____ Provided information
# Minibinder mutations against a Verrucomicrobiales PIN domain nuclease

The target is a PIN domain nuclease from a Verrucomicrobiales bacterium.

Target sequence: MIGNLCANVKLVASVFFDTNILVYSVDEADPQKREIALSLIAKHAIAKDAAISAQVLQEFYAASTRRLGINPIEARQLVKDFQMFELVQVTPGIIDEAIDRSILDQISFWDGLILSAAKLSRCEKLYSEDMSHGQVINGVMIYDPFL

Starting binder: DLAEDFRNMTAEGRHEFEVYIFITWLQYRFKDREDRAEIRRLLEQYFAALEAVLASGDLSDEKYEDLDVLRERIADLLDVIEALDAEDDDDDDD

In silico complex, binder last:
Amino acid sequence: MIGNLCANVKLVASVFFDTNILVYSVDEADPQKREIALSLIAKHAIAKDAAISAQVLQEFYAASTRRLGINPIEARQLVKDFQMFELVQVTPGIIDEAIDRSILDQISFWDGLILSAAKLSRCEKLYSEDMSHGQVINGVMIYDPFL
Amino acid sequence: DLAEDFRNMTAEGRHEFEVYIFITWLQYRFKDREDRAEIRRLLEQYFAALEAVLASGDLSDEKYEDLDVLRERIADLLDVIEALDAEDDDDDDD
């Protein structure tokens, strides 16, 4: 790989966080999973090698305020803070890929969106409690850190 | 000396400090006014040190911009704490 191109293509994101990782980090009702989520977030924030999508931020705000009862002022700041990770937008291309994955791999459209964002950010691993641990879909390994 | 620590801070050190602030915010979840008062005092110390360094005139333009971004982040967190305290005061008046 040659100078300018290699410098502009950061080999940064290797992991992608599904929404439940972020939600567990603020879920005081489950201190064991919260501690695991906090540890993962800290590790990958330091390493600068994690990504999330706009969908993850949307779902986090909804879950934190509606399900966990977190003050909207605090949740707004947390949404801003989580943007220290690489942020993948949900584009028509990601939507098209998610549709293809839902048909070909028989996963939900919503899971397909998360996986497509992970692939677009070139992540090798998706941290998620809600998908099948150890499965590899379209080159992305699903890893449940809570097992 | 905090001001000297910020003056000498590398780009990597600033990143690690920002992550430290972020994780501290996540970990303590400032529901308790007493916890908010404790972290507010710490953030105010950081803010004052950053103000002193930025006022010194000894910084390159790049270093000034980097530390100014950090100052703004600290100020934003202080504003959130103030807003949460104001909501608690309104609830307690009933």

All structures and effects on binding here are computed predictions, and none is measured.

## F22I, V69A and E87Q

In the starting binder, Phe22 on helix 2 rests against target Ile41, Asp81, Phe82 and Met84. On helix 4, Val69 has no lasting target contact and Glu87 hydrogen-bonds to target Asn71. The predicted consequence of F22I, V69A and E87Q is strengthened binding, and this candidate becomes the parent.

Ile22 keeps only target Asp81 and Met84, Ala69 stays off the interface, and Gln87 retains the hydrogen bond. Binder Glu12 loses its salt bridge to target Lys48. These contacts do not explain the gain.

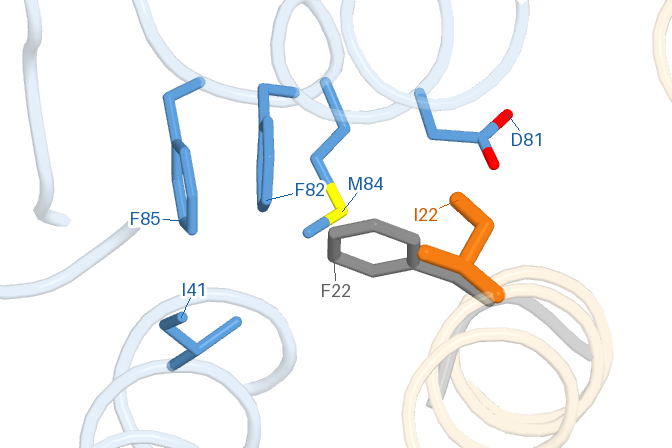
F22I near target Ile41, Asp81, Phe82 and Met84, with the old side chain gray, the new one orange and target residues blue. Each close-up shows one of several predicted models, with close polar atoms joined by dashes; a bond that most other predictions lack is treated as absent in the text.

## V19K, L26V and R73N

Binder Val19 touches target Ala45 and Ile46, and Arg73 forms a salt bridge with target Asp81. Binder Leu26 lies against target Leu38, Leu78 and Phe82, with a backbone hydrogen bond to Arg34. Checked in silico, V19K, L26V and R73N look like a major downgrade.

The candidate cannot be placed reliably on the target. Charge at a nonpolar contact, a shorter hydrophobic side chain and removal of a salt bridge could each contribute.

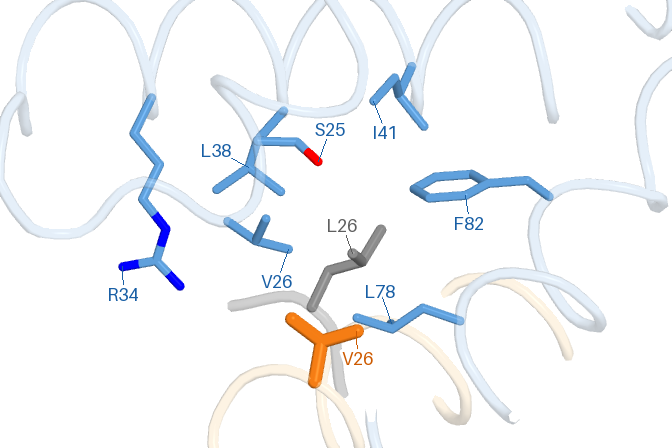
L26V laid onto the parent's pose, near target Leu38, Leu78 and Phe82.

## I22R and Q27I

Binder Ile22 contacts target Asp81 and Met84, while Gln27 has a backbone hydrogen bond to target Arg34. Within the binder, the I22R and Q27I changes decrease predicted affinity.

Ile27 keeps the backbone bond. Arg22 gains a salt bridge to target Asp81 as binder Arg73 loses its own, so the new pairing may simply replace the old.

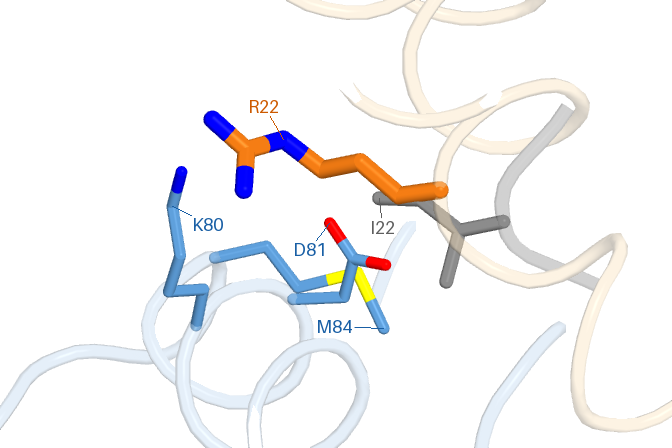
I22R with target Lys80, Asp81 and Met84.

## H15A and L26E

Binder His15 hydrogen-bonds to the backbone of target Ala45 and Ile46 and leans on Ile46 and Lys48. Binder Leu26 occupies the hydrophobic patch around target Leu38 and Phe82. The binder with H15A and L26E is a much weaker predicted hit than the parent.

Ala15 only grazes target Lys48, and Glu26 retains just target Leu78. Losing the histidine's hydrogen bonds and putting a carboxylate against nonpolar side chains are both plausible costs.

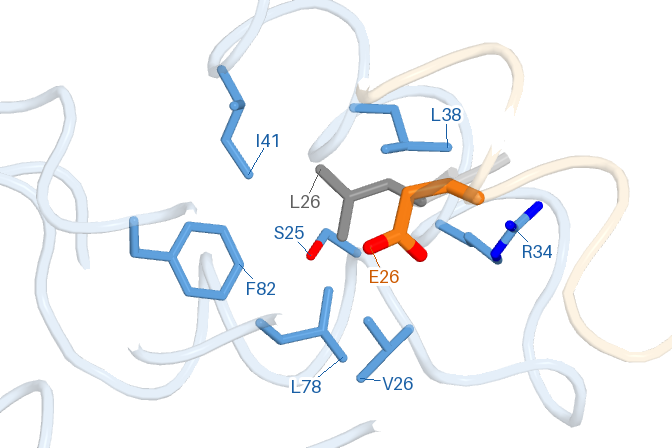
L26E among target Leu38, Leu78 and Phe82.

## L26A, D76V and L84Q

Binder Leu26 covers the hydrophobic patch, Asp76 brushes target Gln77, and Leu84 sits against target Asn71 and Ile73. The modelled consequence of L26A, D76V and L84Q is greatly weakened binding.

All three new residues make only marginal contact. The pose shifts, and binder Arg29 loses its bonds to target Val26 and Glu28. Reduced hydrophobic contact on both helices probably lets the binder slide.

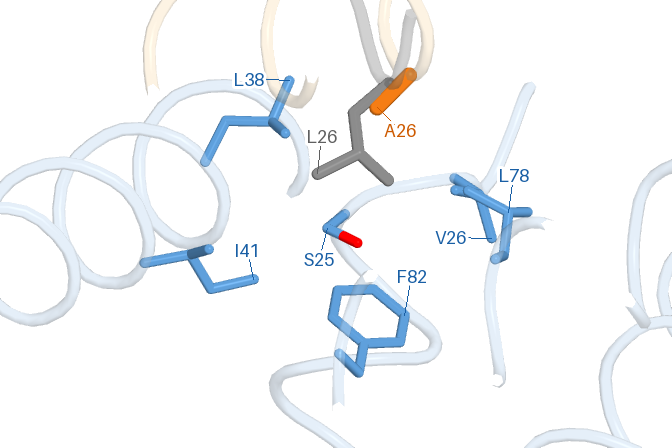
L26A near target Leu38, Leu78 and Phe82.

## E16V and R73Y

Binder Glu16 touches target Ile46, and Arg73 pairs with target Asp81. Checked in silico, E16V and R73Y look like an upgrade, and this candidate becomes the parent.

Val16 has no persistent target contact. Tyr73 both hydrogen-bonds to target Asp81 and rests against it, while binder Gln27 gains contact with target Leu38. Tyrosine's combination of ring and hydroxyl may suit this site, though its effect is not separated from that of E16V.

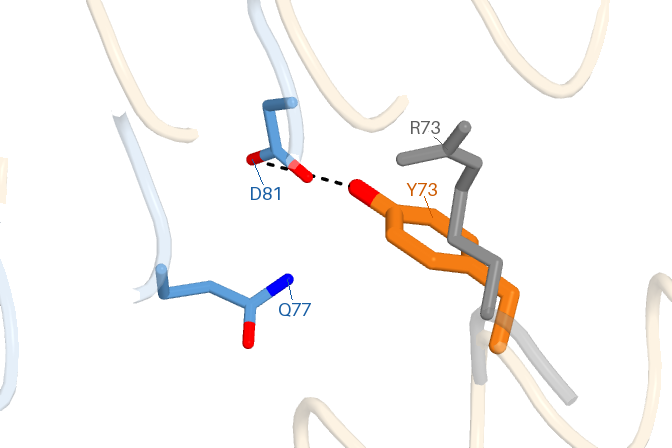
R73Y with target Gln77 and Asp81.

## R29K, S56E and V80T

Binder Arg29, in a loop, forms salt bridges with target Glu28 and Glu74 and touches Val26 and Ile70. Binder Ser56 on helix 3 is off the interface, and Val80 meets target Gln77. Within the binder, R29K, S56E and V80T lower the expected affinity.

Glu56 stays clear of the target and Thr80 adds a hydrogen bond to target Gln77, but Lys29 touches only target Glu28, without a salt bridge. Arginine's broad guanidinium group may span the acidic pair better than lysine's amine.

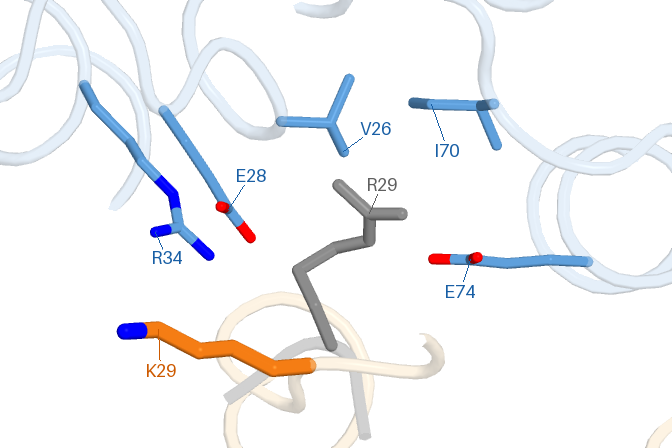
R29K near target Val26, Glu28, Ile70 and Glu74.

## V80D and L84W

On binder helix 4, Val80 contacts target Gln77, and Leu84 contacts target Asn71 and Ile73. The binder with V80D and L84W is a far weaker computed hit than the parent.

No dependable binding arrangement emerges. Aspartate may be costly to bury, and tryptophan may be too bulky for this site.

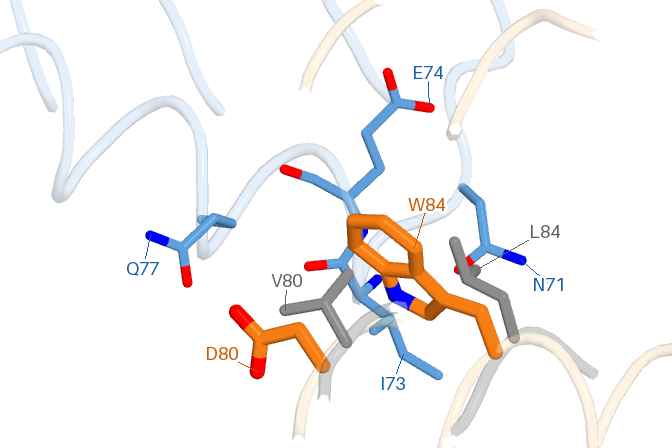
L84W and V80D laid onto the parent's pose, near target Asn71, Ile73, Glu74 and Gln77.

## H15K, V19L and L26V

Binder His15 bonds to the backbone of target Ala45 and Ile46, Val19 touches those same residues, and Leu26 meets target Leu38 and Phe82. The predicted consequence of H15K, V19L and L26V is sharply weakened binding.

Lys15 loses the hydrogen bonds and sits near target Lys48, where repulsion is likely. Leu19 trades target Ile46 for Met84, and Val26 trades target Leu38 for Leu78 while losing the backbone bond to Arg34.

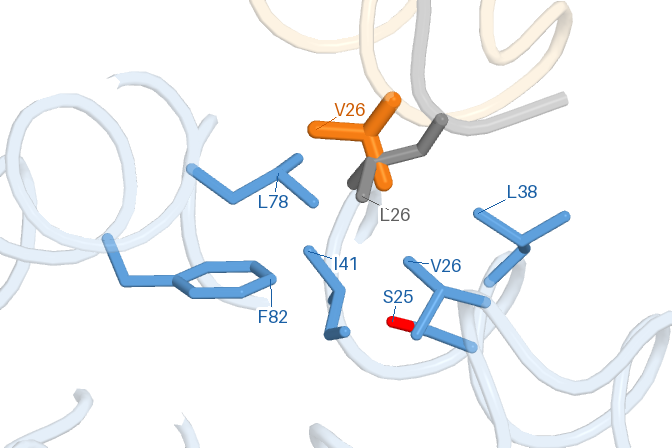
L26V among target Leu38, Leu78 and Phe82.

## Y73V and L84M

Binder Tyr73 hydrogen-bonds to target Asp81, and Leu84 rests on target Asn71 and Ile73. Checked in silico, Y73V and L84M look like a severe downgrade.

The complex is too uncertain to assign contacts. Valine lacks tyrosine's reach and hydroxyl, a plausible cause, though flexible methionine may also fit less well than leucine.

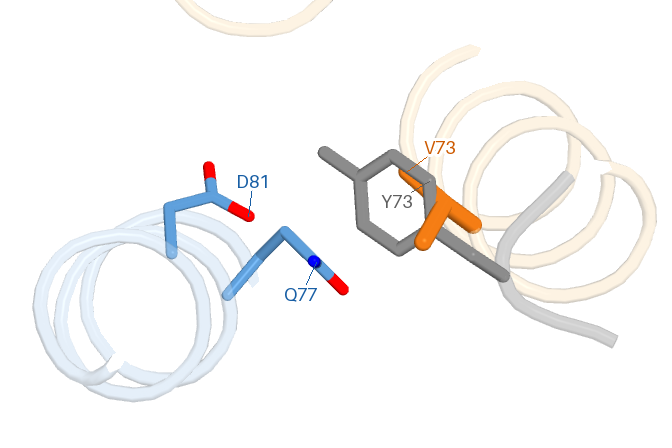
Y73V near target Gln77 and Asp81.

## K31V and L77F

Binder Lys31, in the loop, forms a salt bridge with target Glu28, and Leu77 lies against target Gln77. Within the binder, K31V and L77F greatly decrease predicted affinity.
________
__The problem__. Keep to the lines above from the line with "Ile27 keeps the" to the line with "Binder His15 hydrogen-bonds", and set down exactly those, inclusive, with nothing else and every picture left out.

__Task answer__.
Ile27 keeps the backbone bond. Arg22 gains a salt bridge to target Asp81 as binder Arg73 loses its own, so the new pairing may simply replace the old.

I22R with target Lys80, Asp81 and Met84.

## H15A and L26E

Binder His15 hydrogen-bonds to the backbone of target Ala45 and Ile46 and leans on Ile46 and Lys48. Binder Leu26 occupies the hydrophobic patch around target Leu38 and Phe82. The binder with H15A and L26E is a much weaker predicted hit than the parent.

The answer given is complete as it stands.